ACTIVITY: Below are records with pictures; copy word for word only the lines between the line with "Binder mutation M50H" and the line with "Binder mutation Q10M", inclusive, and drop the pictures.

GIVEN INFORMATION:
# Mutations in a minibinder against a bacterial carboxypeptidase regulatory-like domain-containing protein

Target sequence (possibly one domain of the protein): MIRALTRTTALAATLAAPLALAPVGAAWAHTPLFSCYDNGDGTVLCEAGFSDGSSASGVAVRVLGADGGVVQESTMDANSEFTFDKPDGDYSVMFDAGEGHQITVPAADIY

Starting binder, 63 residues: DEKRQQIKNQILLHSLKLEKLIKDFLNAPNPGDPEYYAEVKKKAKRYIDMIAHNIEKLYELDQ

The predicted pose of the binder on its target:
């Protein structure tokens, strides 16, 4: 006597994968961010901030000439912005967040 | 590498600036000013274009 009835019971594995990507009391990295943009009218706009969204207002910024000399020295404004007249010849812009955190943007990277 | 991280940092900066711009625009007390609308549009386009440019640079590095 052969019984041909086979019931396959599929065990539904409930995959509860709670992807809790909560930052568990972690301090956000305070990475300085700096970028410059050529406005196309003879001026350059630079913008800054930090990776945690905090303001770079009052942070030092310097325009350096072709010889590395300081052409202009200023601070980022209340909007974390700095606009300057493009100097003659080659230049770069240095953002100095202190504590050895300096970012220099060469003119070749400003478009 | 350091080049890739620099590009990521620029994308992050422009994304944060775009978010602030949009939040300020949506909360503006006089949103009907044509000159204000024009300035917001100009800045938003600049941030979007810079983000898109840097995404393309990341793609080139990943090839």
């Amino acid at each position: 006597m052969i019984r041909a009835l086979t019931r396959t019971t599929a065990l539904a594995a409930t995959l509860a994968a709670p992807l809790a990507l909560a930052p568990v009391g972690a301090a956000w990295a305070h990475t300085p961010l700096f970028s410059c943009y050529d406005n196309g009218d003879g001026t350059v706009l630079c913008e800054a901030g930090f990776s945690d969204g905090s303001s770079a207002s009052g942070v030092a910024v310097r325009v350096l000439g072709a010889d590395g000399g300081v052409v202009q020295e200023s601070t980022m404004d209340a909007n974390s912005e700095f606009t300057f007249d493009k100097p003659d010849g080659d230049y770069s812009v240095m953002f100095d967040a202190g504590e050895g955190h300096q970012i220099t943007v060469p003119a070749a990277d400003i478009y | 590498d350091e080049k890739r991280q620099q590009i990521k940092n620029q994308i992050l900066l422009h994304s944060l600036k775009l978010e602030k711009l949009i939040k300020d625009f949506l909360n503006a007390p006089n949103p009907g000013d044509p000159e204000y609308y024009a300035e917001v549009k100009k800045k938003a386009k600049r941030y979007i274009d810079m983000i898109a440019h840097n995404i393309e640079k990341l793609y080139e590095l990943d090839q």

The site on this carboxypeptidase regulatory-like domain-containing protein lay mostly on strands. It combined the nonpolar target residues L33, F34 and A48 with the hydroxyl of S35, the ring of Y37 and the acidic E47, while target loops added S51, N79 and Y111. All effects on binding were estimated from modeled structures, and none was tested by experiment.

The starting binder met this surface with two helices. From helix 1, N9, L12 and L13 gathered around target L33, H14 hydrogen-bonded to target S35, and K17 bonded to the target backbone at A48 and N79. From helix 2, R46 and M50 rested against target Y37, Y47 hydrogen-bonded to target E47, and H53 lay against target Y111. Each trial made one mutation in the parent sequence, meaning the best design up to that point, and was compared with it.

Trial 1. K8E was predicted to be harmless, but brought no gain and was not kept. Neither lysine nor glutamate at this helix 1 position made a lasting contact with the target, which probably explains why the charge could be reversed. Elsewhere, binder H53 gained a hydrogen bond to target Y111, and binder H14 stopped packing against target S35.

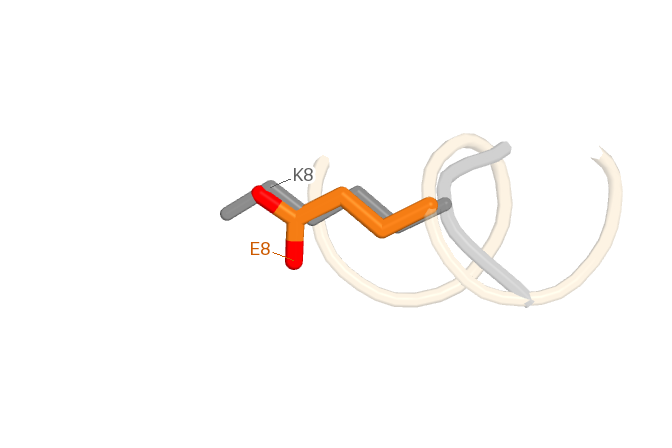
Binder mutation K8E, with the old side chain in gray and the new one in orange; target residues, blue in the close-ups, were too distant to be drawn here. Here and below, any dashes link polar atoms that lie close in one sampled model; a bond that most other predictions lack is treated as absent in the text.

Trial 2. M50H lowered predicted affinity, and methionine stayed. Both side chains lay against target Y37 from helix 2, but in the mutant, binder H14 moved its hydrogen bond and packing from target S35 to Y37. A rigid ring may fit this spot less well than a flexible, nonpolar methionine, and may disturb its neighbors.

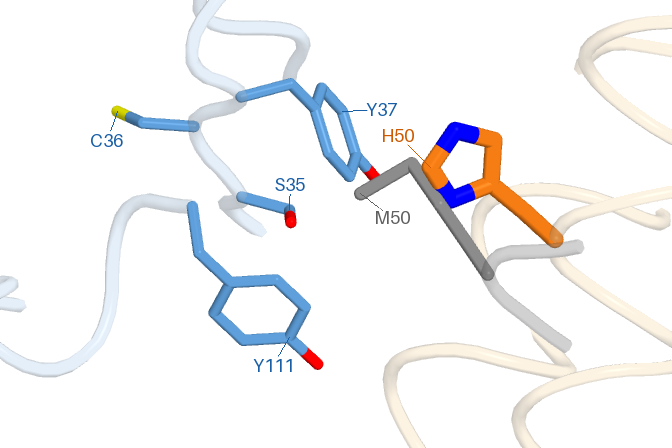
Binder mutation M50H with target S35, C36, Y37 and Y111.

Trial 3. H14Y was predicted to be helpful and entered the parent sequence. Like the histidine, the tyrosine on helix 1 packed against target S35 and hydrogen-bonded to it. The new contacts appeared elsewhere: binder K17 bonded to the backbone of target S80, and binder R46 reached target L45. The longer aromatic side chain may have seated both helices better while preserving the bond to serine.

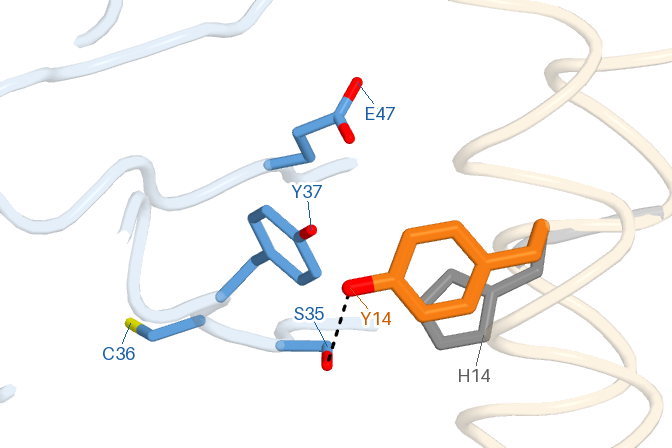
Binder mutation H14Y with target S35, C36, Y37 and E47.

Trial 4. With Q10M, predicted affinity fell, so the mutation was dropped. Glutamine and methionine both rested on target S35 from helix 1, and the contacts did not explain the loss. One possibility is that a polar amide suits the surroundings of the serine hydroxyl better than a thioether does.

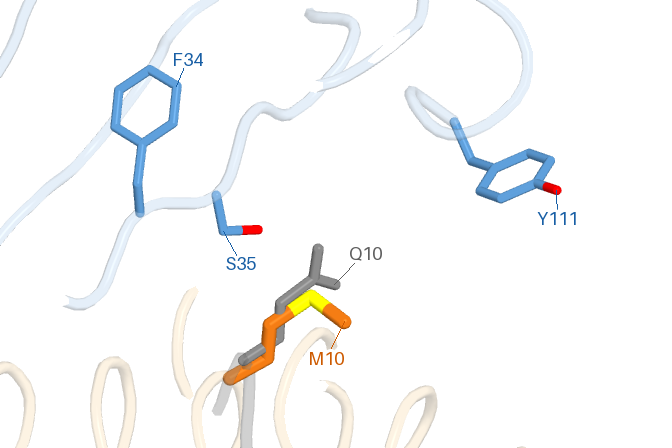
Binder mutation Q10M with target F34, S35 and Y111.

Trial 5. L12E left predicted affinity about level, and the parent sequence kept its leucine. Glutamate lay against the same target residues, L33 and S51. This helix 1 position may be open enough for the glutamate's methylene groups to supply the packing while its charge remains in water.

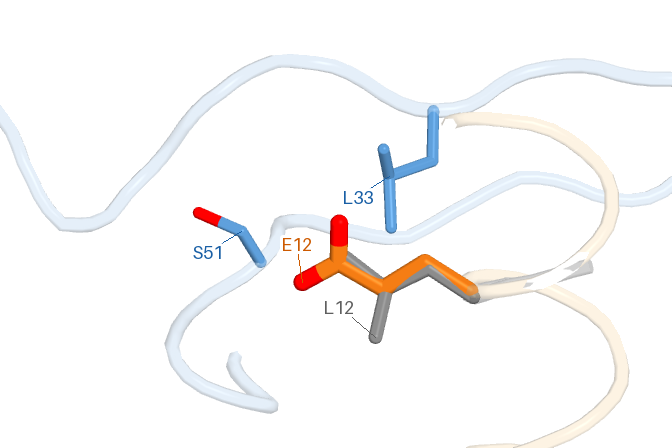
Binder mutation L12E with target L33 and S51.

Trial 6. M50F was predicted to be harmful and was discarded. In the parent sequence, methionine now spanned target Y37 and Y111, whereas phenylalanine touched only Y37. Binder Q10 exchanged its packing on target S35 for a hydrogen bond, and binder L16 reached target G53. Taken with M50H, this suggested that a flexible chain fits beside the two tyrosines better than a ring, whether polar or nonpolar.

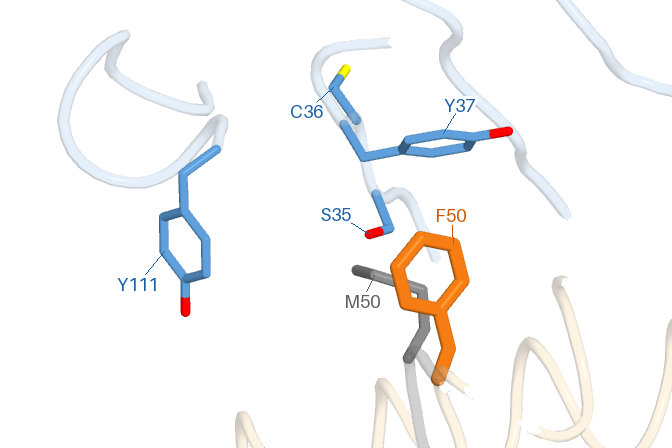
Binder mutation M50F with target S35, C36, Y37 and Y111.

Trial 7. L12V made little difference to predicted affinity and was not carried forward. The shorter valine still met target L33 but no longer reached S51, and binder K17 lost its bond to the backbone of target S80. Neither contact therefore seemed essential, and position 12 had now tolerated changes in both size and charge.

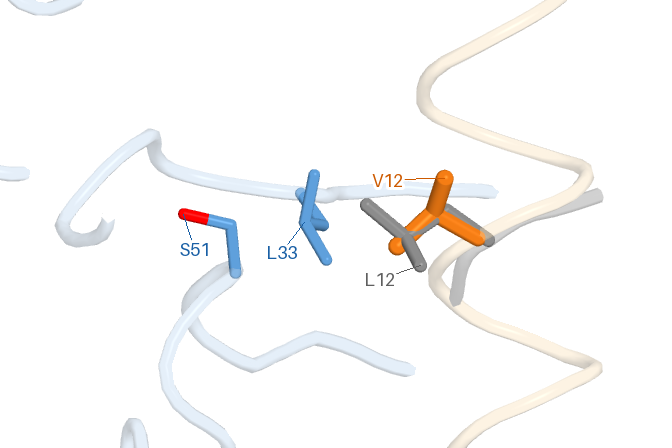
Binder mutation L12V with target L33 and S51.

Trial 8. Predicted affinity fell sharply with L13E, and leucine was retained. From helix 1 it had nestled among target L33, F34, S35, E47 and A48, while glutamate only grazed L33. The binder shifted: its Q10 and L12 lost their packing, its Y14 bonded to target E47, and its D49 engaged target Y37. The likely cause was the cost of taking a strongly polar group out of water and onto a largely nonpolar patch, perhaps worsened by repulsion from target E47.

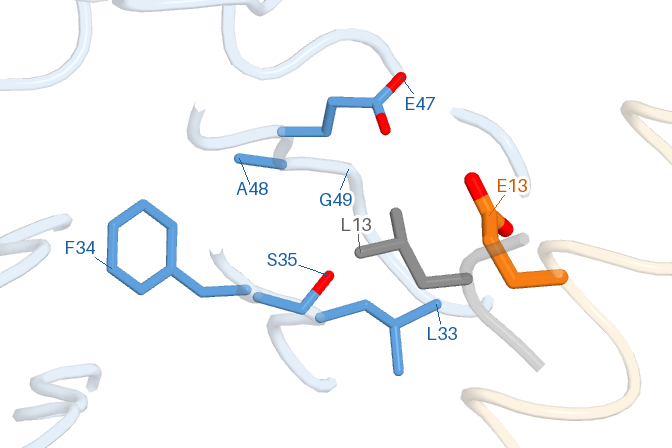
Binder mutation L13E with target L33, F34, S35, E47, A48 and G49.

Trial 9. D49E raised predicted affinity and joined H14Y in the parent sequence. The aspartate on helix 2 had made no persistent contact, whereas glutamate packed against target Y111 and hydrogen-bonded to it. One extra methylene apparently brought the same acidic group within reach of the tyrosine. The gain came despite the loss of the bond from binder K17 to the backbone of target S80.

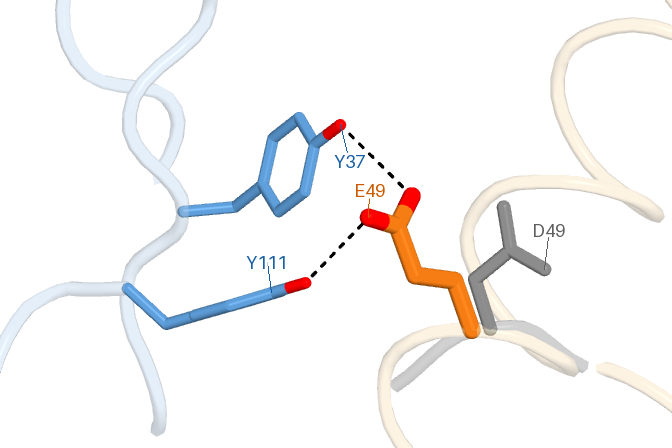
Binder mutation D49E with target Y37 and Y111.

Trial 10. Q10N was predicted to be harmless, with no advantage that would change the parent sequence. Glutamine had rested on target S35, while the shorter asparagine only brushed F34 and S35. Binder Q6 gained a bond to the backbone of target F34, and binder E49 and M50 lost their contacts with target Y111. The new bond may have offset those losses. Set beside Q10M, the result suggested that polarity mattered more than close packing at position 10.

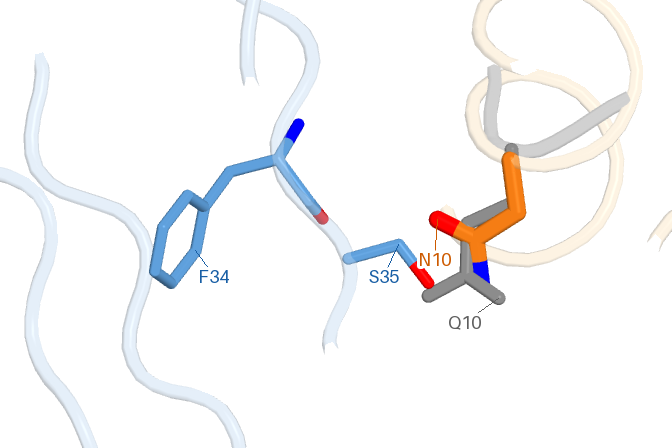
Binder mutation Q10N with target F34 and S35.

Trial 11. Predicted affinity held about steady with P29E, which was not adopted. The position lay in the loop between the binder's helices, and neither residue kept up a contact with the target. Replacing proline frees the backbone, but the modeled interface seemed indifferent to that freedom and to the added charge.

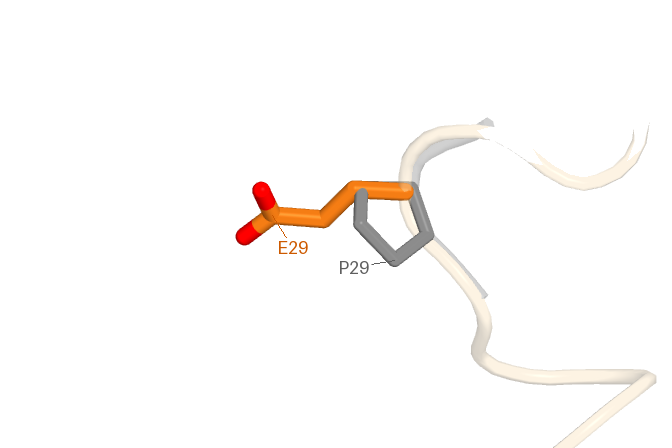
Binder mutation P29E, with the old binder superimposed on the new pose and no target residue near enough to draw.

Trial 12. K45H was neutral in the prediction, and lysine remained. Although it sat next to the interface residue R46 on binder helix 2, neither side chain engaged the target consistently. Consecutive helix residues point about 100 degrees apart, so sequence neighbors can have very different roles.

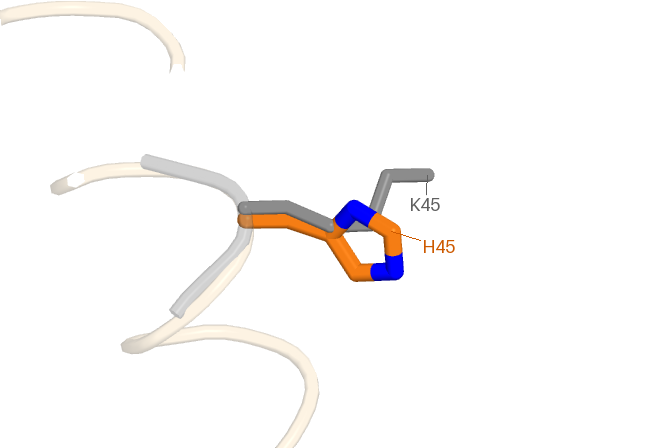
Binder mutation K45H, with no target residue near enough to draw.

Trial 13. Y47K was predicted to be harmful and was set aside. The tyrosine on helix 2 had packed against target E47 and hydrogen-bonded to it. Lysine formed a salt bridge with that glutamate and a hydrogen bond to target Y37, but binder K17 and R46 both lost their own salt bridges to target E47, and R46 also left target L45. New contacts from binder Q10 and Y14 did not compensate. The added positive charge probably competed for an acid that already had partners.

ANSWER TO THE EXERCISE:
Binder mutation M50H with target S35, C36, Y37 and Y111.

Trial 3. H14Y was predicted to be helpful and entered the parent sequence. Like the histidine, the tyrosine on helix 1 packed against target S35 and hydrogen-bonded to it. The new contacts appeared elsewhere: binder K17 bonded to the backbone of target S80, and binder R46 reached target L45. The longer aromatic side chain may have seated both helices better while preserving the bond to serine.

Binder mutation H14Y with target S35, C36, Y37 and E47.

Trial 4. With Q10M, predicted affinity fell, so the mutation was dropped. Glutamine and methionine both rested on target S35 from helix 1, and the contacts did not explain the loss. One possibility is that a polar amide suits the surroundings of the serine hydroxyl better than a thioether does.

Binder mutation Q10M with target F34, S35 and Y111.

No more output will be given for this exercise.